### TASK STATEMENT
Copy out every line in the entries below that includes "Repeated".
Content starts
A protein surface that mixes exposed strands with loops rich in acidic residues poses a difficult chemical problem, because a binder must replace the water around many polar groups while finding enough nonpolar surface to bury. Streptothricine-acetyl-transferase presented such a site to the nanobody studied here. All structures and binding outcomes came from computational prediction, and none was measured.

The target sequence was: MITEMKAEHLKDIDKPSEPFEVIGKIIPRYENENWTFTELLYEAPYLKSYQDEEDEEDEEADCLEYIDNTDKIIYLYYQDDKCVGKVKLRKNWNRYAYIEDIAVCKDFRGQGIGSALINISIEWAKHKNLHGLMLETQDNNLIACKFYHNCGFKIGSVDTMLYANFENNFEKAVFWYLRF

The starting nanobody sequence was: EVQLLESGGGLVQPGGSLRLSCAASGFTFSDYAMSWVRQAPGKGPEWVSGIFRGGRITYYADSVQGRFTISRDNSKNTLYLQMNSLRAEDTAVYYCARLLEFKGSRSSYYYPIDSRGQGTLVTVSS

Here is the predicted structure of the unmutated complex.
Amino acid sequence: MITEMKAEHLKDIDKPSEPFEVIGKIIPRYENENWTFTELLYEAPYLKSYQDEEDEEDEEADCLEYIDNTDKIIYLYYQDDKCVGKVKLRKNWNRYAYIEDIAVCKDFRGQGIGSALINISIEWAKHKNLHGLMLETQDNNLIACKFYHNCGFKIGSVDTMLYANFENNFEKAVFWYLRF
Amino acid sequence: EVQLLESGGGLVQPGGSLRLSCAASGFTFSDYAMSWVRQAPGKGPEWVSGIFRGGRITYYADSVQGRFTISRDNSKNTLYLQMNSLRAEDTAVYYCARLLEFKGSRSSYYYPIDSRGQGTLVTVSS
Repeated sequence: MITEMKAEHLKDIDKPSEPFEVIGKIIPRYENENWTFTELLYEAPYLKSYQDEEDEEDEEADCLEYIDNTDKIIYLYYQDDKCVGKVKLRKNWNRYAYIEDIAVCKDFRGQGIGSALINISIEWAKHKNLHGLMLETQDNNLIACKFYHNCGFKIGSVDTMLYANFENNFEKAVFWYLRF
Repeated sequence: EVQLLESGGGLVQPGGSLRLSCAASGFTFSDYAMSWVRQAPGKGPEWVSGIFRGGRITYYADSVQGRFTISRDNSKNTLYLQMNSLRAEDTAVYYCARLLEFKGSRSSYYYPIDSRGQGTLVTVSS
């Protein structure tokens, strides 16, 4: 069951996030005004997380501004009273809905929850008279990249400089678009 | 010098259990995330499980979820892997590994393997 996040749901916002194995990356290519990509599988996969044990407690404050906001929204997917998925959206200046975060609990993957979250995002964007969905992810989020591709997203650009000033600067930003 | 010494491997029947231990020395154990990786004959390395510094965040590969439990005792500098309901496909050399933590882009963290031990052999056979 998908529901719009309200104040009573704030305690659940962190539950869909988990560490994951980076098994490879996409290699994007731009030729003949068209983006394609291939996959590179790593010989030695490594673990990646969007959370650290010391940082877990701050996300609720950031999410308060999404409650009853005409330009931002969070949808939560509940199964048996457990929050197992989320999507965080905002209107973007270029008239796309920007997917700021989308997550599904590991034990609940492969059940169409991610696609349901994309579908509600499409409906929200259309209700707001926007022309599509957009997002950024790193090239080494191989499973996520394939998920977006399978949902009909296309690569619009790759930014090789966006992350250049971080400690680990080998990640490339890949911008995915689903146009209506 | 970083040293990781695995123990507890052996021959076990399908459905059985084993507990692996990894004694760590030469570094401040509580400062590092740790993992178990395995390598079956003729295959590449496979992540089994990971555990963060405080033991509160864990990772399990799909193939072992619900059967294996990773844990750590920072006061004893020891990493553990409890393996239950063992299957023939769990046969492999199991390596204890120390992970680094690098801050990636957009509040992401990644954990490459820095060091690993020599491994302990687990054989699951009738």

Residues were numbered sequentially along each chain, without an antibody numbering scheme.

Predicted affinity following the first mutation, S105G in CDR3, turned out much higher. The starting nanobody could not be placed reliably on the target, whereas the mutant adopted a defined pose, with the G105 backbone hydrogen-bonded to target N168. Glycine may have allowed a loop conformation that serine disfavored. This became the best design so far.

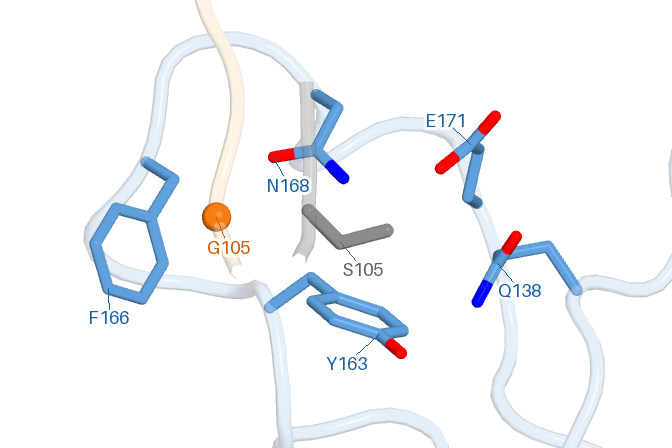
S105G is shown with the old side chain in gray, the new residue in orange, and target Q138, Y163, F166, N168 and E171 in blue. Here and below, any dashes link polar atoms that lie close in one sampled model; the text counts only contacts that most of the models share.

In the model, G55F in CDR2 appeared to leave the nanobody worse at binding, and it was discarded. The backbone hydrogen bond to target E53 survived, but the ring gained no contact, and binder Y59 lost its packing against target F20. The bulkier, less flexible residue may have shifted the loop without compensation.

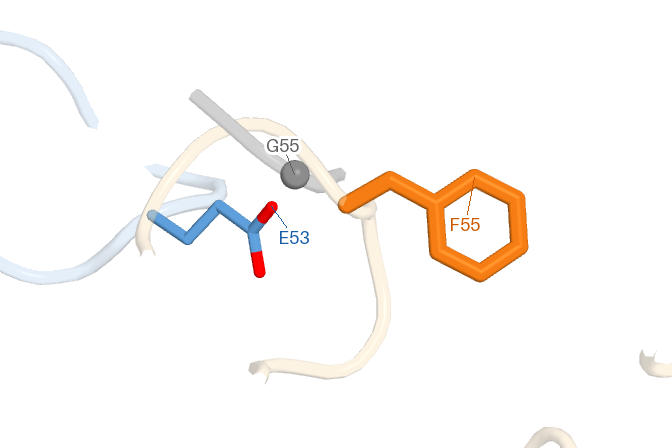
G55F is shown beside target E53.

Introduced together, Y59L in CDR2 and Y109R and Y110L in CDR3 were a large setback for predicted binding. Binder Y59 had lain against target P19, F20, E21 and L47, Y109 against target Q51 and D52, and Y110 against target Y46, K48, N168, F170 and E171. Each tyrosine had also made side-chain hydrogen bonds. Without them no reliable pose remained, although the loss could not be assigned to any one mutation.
Content ends
### TASK RESPONSE
Repeated sequence: MITEMKAEHLKDIDKPSEPFEVIGKIIPRYENENWTFTELLYEAPYLKSYQDEEDEEDEEADCLEYIDNTDKIIYLYYQDDKCVGKVKLRKNWNRYAYIEDIAVCKDFRGQGIGSALINISIEWAKHKNLHGLMLETQDNNLIACKFYHNCGFKIGSVDTMLYANFENNFEKAVFWYLRF
Repeated sequence: EVQLLESGGGLVQPGGSLRLSCAASGFTFSDYAMSWVRQAPGKGPEWVSGIFRGGRITYYADSVQGRFTISRDNSKNTLYLQMNSLRAEDTAVYYCARLLEFKGSRSSYYYPIDSRGQGTLVTVSS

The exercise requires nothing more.